Our most recent visit started with a quote from the Head of the Center for Immersive and Simulation-Based Learning (ISL) at Stanford University of Medicine
“Simulation” is a set of techniques – not a technology per se – to replace or amplify real experiences with planned experiences, often immersive in nature, that evoke or replicate substantial aspects of the real world in a fully interactive fashion. – David Gaba
We visited the PolyClinic – a Medical Simulation Lab. They believe in Immersive and Simulation-Based Learning. People in the medical profession should be exposed to as much as possible in a zero risk environment, so they are more confident and accurate when they treat real patients. Seeing the different simulations they could run was fascinating. Of course, after my experience last year, I’m not sure I really wanted to see the simulation for laparoscopic surgery. I guess I should just be happy that my doctors probably trained on the machines since it was through the same hospital system.
This was the first site visit that always uses the five ADDIE steps. The first two places were for-profit, so they tended to glaze over A and E if the customer was unwilling to pay (which is a normal occurrence).
While I will never personally have use for a medical simulation lab, I did brainstorm a simulation that would be a great resource for beginning and pre-service teachers. I do not know to what extent these already exist. Management skills are a challenge that all new teachers face. You get theory in the classroom, but no actual practice. There should be a simulation for different actions of students, different ages, different settings, and even different times of the year. All of those influence the action-reaction chain. I have a different management system in the classroom as when I am lunch duty, my management looks different between the 6th and 8th graders. No one taught me these specifically, it was found out through trial and error. The risks of doing something for the first time are not as large as in the medical profession, but I did have to deal with some angry parent conversations because they did not feel the punishment fit the crime. The simulation should let teachers take a few steps into the process before it provides feedback (at least for the more complicated management situations). I can picture some of the perfect situations now … too bad I don’t have the programing expertise to make them a reality.

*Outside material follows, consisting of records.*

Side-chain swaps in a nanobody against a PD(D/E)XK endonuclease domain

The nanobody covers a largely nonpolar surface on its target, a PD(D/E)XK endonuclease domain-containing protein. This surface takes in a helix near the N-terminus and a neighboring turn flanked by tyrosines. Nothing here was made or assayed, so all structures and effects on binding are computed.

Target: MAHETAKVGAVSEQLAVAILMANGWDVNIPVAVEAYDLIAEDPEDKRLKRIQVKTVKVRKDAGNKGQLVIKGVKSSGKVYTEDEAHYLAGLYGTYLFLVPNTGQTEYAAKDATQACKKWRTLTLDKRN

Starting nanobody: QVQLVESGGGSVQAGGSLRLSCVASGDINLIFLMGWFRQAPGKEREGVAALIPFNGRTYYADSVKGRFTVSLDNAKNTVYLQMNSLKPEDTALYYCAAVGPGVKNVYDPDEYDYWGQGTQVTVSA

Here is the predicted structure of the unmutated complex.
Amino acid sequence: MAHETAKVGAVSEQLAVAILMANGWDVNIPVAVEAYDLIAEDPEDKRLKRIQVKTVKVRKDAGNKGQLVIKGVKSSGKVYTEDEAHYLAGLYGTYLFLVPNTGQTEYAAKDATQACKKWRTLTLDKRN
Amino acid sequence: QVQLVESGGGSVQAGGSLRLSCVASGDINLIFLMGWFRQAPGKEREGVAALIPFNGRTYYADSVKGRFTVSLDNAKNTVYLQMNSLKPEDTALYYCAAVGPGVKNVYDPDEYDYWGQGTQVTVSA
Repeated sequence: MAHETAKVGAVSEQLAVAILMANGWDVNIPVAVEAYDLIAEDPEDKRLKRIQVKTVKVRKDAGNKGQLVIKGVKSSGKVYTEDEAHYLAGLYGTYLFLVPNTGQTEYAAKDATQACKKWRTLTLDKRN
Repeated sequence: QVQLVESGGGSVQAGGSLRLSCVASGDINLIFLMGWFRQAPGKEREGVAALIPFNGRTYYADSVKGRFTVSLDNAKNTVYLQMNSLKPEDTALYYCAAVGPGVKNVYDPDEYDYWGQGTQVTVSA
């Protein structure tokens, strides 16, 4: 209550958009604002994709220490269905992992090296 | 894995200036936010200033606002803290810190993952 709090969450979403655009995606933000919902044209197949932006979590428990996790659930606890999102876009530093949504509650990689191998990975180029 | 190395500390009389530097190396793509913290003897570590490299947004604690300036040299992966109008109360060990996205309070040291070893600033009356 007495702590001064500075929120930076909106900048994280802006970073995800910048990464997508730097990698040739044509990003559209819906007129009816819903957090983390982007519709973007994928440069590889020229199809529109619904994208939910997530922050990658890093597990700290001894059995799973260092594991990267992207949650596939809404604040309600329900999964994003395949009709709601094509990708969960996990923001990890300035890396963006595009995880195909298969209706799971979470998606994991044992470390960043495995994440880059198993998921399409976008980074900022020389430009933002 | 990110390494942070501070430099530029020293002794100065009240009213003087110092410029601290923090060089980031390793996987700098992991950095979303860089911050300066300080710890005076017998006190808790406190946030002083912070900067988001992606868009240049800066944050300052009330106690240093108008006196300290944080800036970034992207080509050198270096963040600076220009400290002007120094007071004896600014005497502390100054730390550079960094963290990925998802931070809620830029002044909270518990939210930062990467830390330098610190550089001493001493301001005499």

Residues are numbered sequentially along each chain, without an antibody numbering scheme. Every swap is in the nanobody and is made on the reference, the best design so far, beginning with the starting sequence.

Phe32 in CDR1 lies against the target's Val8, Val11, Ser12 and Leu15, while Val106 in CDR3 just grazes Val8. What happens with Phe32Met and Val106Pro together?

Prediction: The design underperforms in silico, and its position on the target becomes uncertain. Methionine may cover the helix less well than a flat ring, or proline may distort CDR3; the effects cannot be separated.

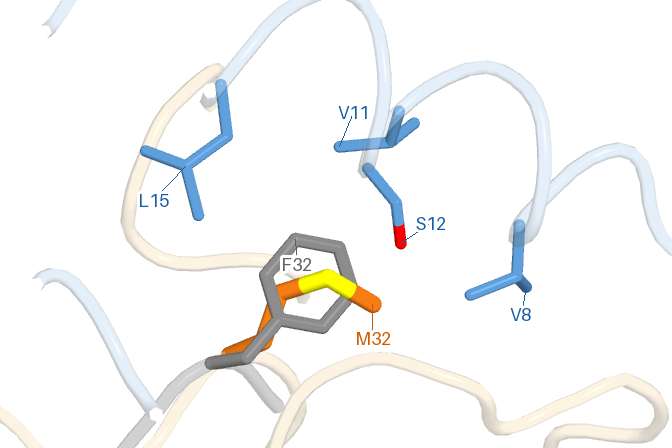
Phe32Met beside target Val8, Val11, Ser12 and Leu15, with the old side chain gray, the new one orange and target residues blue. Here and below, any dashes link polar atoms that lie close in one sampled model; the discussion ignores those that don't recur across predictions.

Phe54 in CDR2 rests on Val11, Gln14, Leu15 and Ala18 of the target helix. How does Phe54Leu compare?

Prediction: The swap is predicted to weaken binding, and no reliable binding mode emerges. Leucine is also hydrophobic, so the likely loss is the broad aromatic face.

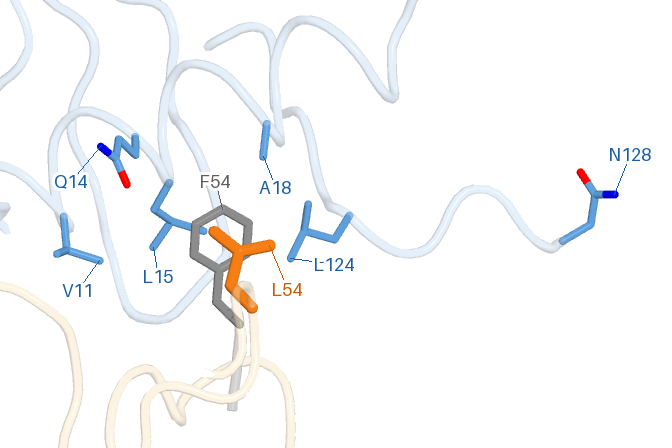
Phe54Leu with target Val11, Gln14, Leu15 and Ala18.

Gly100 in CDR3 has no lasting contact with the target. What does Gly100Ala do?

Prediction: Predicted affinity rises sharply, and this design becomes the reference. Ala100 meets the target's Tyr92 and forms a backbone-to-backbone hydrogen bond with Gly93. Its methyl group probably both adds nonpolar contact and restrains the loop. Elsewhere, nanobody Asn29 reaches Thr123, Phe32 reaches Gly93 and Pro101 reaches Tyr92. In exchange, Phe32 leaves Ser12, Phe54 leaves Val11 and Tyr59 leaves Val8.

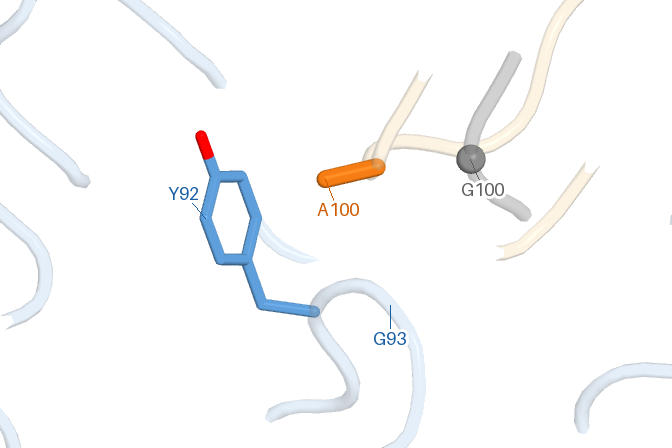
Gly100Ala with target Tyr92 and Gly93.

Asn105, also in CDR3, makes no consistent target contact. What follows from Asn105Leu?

Some of the information I found about the topic:
Pre-service teacher learning is enhanced when pre-service teachers regularly participate in
the complex decision-making processes that teachers make in classroom settings. However, pre-service
teachers classroom experiences are typically limited by lack of regular access to quality
classroom experiences (Ramsey, 2000).
- A journal article from 1989 saying they were using a computer simulation successfully (so why did it fade out instead of become more widespread?)
- Kindergarten Classroom Management Simulation
- There are frequent mentions in articles for the Cook School classroom management simulation. However, I could not find any actual details about it.
- SimSchool – an online classroom simulation to help build teachers skills. This looks like it has the most potential.